#### HOW TO COMPLETE THIS TASK:
Find the line containing "Q: Do H:p.Tyr54Ile, H:p.Lys110Asn" in the material below, then please transcribe it and each line after it exactly, without the pictures.

#### RECORDS SHOWN:

☆ ☆ ☆ ☆ ☆ ☆ ☆

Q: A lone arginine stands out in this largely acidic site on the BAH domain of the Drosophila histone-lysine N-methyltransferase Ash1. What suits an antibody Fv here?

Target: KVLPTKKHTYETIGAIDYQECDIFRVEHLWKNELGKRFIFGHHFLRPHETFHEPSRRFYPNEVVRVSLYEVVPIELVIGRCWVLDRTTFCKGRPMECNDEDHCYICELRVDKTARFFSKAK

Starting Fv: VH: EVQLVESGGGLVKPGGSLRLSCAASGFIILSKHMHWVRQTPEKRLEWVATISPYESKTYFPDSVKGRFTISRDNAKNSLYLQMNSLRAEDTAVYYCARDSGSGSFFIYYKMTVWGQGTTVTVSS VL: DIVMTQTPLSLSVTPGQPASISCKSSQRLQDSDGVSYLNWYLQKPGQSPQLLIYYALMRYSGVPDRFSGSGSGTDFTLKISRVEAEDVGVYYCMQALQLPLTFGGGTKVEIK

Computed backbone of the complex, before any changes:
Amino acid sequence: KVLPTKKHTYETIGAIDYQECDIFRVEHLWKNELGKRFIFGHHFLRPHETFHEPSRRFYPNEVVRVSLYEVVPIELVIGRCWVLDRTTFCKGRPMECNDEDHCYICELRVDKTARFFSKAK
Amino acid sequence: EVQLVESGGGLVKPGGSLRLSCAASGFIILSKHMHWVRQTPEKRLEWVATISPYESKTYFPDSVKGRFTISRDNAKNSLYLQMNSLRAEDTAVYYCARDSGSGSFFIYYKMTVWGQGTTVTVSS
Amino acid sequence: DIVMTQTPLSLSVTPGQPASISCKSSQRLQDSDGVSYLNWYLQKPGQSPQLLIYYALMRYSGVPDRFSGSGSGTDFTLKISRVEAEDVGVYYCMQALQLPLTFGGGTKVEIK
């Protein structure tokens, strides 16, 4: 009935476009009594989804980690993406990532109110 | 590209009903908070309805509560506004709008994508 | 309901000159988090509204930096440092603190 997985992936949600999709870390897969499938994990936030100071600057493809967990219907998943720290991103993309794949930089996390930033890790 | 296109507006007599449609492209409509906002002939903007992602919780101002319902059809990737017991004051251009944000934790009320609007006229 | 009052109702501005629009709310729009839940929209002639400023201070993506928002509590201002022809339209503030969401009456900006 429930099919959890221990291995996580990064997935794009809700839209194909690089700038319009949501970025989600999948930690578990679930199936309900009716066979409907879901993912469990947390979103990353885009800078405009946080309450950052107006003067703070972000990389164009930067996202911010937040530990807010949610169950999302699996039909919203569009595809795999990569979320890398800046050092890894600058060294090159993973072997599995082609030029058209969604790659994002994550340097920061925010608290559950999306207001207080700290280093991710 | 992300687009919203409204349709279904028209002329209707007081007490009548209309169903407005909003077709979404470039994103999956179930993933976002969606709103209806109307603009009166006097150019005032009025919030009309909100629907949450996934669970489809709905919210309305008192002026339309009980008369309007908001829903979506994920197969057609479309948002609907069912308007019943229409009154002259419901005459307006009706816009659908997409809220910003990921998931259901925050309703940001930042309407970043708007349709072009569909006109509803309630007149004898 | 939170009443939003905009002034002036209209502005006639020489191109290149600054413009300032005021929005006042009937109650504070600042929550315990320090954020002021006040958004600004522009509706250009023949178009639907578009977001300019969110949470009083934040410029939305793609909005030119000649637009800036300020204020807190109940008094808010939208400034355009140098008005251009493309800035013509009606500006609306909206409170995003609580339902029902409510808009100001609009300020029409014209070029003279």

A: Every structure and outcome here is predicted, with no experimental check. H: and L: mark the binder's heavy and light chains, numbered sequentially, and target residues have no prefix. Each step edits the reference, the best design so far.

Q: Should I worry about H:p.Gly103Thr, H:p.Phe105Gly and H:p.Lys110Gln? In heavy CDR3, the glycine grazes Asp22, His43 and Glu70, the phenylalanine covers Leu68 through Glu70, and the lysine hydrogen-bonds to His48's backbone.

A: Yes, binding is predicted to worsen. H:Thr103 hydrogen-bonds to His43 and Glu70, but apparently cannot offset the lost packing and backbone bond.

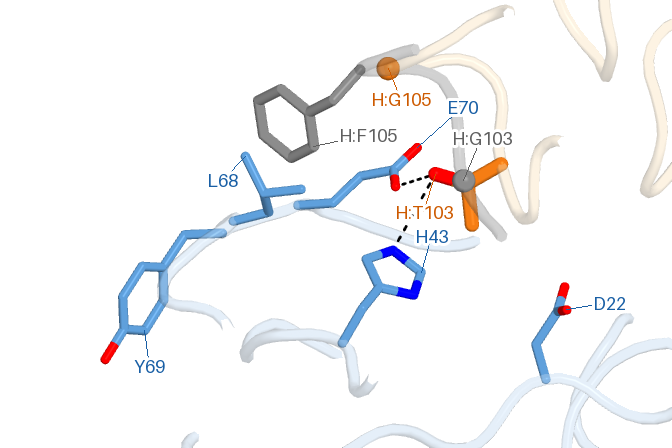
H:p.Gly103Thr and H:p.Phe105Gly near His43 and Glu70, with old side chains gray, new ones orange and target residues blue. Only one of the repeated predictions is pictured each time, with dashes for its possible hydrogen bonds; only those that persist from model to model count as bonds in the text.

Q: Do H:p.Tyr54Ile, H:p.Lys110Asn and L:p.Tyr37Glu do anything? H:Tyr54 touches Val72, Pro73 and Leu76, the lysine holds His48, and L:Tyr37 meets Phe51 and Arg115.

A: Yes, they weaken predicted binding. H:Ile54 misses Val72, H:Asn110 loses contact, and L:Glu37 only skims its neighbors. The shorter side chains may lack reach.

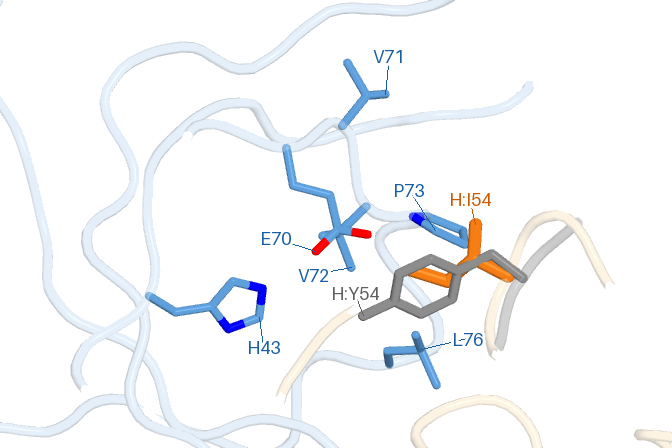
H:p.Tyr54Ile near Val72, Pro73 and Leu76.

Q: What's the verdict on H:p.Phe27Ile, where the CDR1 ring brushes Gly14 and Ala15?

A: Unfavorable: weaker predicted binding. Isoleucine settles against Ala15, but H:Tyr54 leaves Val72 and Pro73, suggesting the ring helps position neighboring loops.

☆ ☆ ☆ ☆ ☆ ☆ ☆

#### EXERCISE ANSWER:
Q: Do H:p.Tyr54Ile, H:p.Lys110Asn and L:p.Tyr37Glu do anything? H:Tyr54 touches Val72, Pro73 and Leu76, the lysine holds His48, and L:Tyr37 meets Phe51 and Arg115.

A: Yes, they weaken predicted binding. H:Ile54 misses Val72, H:Asn110 loses contact, and L:Glu37 only skims its neighbors. The shorter side chains may lack reach.

H:p.Tyr54Ile near Val72, Pro73 and Leu76.

Q: What's the verdict on H:p.Phe27Ile, where the CDR1 ring brushes Gly14 and Ala15?

A: Unfavorable: weaker predicted binding. Isoleucine settles against Ala15, but H:Tyr54 leaves Val72 and Pro73, suggesting the ring helps position neighboring loops.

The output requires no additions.